Every struggle in the trans liberation movement -- equal access to health care, employment rights, the deregulation of gender (i.e. getting that little 'M' or 'F' off your driver's license), and ending violence against us, to name a few -- relies on rejecting the cis world's attempts to coercively assign us. So we can never win by accepting terminology like that advanced by Boylan (and not only Boylan) -- if we accept that, we accept that we have no rights. We accept that what we were coercively assigned is what we *are*.
And if we accept that, we can't claim that we have the right to health care. How can we claim that if we're whimsical eccentrics trying to defy what we *truly* *are* (as opposed to people who have the right to live as who we are, like everyone else)? We can't claim that we have the right to employment, because if we're trying to "be a different gender", that's simply a whim that indicates our likely mental stability, and employers would be totally fair if they didn't employ us. We certainly can't claim that we have the right to have government-issued ID that reflects who we are, as then we're just talking about some fiction in our heads rather than the reality of what we were coercively assigned. Finally, we can't do anything to defend ourselves from violence because we can't say we're in a particularly oppressed class of people -- after all, under this regime, we're all free to stop trying to "change" reality (which is to say, the truths that were imposed on us by force) and be who we *really* are, which would free us from such violence.
So I don't take issue with Boylan over petty details. I take issue with her because she doesn't accept the same basic principles I do, and those basic principles are the foundation for any claim I have to civil rights. Unless this was all merely an editing error, she is not "my people", as people who make statements that deny that I am who I am are not "my people". And Ms.
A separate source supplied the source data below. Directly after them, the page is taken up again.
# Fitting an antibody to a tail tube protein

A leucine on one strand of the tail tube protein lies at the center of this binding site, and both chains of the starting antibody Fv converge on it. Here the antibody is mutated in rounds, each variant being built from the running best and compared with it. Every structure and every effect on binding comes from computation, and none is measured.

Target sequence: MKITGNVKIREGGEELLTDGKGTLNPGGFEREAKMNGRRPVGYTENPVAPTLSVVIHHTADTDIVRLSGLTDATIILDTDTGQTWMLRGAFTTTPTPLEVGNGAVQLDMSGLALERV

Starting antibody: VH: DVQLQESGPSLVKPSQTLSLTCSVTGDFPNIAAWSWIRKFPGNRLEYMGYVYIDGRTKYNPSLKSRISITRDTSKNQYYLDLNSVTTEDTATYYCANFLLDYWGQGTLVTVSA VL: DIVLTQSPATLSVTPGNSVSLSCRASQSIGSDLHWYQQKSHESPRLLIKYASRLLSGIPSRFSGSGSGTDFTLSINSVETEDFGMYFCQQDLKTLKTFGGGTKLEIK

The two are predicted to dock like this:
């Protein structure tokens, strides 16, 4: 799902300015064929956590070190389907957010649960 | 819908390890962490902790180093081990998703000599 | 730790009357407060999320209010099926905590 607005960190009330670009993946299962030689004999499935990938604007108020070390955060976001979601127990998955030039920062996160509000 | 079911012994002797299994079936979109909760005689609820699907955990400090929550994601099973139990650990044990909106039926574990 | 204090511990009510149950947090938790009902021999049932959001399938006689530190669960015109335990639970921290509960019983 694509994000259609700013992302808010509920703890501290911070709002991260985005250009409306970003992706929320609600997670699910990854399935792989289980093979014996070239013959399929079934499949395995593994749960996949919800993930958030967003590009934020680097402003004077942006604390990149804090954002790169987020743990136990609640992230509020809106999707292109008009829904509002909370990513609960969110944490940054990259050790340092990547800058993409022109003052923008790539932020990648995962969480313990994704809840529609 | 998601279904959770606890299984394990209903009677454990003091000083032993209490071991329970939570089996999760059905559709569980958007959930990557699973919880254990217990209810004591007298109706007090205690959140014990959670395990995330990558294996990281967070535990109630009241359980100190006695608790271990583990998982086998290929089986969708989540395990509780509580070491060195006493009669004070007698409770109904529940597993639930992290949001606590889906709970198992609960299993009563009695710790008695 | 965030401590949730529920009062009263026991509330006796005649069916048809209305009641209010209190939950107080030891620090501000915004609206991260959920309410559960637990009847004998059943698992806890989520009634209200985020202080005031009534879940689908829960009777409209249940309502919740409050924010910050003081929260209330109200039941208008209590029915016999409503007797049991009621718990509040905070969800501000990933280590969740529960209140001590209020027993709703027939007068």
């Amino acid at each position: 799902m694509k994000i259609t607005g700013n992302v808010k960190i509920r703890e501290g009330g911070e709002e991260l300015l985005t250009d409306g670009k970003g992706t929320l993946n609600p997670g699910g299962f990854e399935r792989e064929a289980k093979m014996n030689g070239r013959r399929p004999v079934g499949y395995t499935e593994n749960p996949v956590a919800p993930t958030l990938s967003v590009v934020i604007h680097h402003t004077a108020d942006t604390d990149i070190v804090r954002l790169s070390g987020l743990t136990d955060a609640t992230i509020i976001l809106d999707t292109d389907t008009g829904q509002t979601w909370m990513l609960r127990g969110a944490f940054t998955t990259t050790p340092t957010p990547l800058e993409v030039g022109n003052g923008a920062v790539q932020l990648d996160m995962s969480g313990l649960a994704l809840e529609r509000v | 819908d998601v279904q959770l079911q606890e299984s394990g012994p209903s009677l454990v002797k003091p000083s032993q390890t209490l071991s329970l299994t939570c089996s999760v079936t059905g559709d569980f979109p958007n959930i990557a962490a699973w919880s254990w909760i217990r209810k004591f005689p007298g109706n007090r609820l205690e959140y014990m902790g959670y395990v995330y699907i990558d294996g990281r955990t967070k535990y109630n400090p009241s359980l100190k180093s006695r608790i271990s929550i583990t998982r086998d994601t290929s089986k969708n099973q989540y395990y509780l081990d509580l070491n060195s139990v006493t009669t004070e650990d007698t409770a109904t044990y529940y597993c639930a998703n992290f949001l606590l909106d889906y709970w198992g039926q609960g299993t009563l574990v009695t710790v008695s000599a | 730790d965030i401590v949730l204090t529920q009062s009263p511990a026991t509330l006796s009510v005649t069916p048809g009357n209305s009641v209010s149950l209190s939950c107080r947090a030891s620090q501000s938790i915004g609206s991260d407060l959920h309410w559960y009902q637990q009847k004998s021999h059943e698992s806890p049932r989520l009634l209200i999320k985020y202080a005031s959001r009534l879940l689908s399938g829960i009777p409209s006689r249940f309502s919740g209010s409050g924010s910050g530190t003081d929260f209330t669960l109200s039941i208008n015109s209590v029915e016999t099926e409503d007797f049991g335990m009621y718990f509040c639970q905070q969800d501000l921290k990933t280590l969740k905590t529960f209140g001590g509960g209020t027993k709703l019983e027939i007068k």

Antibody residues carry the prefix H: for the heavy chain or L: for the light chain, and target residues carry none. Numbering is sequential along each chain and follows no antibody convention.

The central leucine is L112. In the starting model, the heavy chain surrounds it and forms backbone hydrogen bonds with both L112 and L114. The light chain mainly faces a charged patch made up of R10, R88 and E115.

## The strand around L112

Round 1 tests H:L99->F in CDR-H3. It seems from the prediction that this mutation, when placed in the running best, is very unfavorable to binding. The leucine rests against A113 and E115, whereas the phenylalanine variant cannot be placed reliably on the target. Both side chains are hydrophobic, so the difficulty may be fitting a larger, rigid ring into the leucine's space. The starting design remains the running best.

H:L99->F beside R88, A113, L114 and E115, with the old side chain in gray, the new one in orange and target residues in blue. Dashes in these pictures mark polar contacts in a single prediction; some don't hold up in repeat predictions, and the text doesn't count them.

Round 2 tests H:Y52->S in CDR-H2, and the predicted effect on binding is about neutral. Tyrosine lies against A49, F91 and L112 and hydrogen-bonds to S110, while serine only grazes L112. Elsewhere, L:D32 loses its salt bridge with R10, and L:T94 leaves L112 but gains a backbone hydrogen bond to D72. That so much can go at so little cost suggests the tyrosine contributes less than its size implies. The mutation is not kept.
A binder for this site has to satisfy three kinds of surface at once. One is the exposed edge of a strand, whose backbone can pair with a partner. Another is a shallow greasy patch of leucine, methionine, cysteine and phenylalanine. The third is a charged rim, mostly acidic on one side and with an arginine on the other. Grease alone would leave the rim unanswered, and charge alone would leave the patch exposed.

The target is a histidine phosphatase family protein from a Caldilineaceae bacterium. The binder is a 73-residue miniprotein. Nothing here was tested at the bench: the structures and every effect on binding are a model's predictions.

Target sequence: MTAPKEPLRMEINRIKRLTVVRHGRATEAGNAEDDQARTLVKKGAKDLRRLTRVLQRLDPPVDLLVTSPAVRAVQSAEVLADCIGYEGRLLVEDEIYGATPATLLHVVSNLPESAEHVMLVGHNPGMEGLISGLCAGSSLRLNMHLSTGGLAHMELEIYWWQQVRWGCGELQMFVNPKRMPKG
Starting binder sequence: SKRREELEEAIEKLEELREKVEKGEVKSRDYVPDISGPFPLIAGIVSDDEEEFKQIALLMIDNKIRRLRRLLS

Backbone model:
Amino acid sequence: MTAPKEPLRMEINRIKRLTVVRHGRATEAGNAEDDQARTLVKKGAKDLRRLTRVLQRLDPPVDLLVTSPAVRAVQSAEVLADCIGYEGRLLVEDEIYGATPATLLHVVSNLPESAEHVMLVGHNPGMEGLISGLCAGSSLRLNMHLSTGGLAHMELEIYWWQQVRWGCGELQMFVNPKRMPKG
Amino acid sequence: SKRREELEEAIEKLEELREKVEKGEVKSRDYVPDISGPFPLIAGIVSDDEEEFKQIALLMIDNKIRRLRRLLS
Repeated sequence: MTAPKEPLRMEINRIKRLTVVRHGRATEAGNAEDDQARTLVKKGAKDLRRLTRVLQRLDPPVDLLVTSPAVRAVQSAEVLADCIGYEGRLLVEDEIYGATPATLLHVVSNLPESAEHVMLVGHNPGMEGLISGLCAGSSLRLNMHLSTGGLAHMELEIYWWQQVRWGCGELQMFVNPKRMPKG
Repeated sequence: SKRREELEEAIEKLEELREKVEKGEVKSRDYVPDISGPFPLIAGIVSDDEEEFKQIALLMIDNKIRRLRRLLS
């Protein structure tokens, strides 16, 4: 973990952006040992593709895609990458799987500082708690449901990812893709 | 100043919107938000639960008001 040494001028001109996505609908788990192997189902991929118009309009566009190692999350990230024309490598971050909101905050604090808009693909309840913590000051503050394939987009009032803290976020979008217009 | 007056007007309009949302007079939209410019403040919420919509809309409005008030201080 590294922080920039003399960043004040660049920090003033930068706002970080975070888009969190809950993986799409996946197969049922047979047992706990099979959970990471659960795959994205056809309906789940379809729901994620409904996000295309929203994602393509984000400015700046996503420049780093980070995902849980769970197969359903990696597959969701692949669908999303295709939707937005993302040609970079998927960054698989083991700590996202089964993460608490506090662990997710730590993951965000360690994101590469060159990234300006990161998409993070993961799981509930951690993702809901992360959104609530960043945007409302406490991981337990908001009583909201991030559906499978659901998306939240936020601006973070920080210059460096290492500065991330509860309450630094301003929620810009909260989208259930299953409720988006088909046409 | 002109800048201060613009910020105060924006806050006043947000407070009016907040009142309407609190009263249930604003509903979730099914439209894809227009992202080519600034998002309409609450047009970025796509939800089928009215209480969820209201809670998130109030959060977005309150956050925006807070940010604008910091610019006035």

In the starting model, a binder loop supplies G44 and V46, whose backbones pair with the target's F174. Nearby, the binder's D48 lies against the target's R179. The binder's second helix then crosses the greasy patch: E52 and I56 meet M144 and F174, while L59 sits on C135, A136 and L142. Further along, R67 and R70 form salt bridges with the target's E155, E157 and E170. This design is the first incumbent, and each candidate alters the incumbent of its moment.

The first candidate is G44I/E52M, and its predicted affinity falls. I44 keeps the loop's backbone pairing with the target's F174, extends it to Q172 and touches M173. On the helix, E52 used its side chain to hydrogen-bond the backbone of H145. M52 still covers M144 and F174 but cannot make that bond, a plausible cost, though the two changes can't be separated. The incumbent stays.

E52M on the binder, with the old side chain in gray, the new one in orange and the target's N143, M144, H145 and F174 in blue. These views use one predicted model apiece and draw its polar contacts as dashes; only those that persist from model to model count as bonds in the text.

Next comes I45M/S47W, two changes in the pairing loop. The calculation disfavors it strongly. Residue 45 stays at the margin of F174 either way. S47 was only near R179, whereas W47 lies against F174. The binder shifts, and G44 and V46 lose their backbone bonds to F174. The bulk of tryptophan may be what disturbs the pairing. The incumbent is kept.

Boylan doesn't get to write off my struggles just because she's pretty, thin, transitioned after attaining financial and personal success while passing as her coercively assigned gender, and fits the standard narrative. That's why the NY Times picked her as a spokesperson for all of trans-kind, but it doesn't give her the authority to decide that everything that would actually make it possible for me to live my life is just a matter of petty "identity politics" (again, a silencing term).
If this isn't legible, I'm not sure what more I could say that would clear things up, but I do recommend the post I already linked to once (I think?) -- http://www.questioningtransphobia.com/?p=3865 -- as well as, for general background, all of the posts listed in the "Trans 101" sidebar on the main page at http://www.questioningtransphobia.com/
(Just one postscript -- I feel like it's misleading to characterize a disagreement between folks like Boylan who are happy with the existing definitions of sex and gender and simply want to modify them slightly to allow for a "change of gender", whatever that means, and folks like me who reject those definitions entirely as based on incoherent double standards, as "infighting". That implies that all parties in the debate have the same amount of power. But Boylan clearly has the upper hand here -- her views are much more satisfactory to the larger power structure, thus she's being published in the NY Times, where you aren't going to say the words of, say, Lisa Harney, Julia Serano, Talia Bettcher, or Viviane Namaste. So really, throwing around terms like "infighting" or "identity politics" is just another way of denying privilege.)